(Recorded data)

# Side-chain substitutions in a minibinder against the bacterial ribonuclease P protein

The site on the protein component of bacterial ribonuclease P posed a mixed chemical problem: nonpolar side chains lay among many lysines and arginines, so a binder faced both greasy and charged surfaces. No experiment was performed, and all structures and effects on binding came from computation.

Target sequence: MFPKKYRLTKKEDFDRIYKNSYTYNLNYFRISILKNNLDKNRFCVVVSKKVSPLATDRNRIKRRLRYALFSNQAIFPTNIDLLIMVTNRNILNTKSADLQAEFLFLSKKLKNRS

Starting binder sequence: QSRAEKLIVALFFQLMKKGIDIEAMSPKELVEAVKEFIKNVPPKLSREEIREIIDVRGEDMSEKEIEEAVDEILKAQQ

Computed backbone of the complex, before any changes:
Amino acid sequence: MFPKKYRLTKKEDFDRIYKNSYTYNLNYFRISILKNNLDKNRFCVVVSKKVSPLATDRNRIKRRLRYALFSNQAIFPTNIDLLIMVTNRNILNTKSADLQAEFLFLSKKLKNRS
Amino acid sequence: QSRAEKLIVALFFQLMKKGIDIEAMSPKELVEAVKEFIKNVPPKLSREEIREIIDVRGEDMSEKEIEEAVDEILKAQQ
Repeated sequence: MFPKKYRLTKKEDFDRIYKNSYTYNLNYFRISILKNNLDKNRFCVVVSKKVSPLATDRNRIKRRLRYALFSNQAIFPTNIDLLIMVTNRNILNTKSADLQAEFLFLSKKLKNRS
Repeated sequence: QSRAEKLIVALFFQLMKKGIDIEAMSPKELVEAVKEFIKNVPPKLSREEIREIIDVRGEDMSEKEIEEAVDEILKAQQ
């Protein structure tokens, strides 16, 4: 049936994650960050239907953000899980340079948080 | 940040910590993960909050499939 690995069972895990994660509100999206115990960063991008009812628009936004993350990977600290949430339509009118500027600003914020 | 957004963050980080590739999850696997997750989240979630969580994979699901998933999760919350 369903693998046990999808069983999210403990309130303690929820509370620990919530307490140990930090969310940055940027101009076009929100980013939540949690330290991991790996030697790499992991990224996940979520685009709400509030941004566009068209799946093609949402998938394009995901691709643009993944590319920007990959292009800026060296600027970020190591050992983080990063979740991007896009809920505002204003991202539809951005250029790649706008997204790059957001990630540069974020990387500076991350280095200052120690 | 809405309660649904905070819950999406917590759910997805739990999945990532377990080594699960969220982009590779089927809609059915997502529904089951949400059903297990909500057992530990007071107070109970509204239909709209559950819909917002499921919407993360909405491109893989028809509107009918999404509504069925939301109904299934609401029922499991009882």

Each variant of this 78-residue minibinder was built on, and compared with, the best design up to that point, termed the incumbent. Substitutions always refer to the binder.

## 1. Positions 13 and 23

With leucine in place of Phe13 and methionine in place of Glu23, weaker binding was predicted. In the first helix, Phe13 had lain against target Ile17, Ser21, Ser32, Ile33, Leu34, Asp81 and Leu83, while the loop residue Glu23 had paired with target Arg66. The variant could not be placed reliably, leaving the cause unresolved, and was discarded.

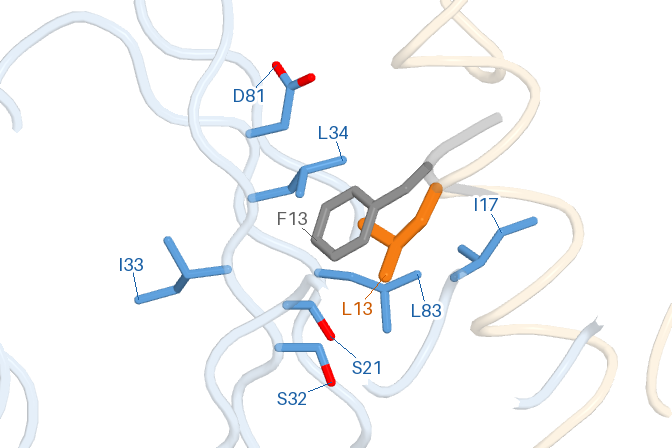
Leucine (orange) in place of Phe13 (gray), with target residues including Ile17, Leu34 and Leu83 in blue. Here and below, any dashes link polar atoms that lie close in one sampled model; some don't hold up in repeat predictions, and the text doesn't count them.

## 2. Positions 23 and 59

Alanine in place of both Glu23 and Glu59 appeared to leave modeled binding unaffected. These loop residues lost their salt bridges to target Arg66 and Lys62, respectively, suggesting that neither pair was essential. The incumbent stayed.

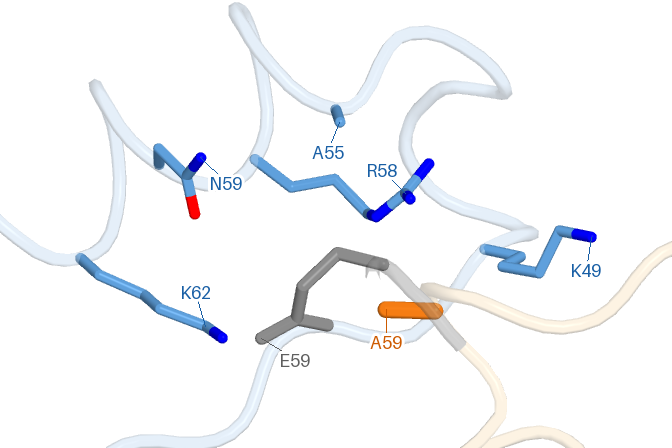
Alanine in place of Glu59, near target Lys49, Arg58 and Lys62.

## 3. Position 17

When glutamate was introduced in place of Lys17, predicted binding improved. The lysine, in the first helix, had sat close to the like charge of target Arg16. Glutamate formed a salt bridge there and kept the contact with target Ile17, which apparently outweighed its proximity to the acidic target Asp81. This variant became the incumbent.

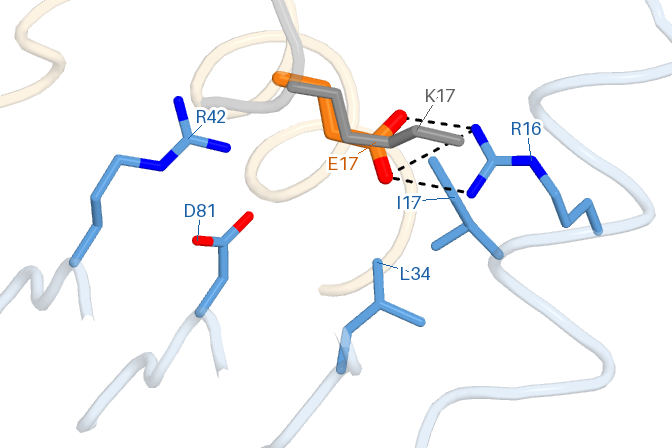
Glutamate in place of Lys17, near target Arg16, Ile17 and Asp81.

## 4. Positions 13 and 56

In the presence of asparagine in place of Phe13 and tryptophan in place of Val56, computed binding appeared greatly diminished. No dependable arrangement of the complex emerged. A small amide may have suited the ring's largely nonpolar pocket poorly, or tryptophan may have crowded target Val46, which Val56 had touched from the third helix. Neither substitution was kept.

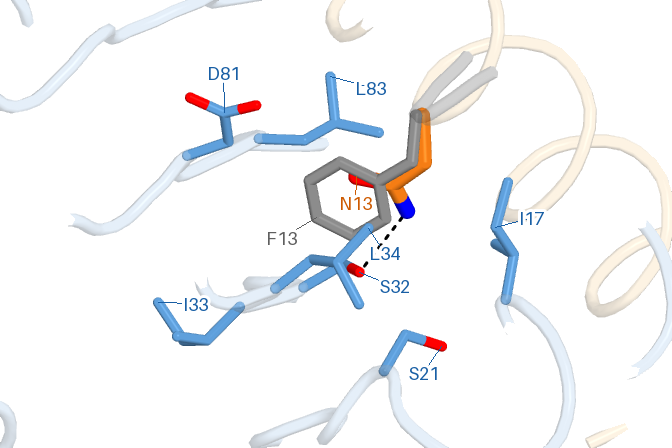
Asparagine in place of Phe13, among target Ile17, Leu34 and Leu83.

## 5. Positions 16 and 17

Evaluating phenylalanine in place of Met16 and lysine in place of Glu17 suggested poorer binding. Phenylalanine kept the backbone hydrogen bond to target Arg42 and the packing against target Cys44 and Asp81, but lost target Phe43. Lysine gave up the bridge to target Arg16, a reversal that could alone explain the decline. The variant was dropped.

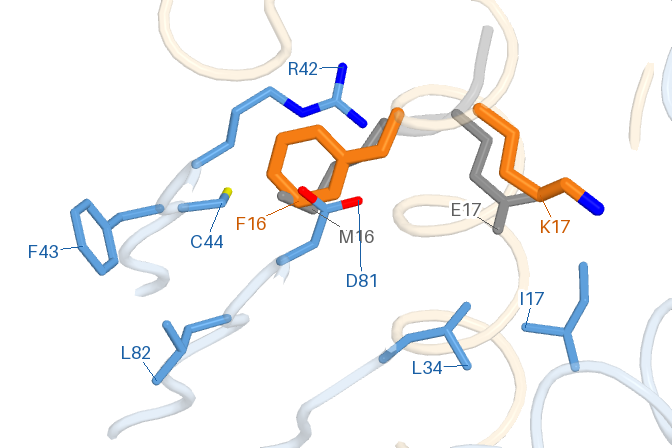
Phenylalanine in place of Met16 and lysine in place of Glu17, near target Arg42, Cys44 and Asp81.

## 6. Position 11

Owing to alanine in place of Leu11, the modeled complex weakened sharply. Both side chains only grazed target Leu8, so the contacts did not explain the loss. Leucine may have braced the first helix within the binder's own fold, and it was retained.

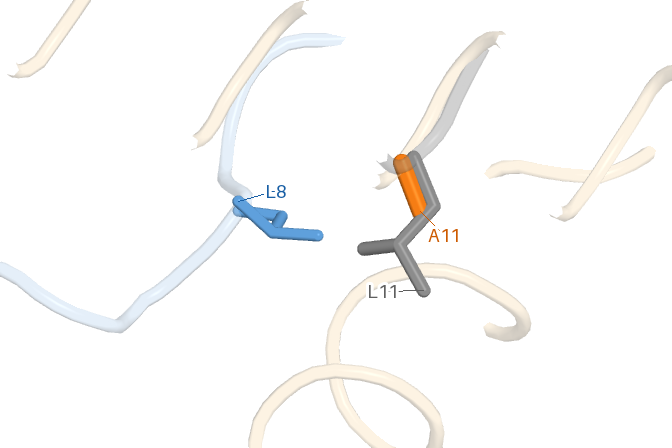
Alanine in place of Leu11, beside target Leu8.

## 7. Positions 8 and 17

▶ _Required work_:
Copy out each line of the entries where the word "Positions" is found.

▶ _Solution_:
## 1. Positions 13 and 23
## 2. Positions 23 and 59
## 4. Positions 13 and 56
## 5. Positions 16 and 17
## 7. Positions 8 and 17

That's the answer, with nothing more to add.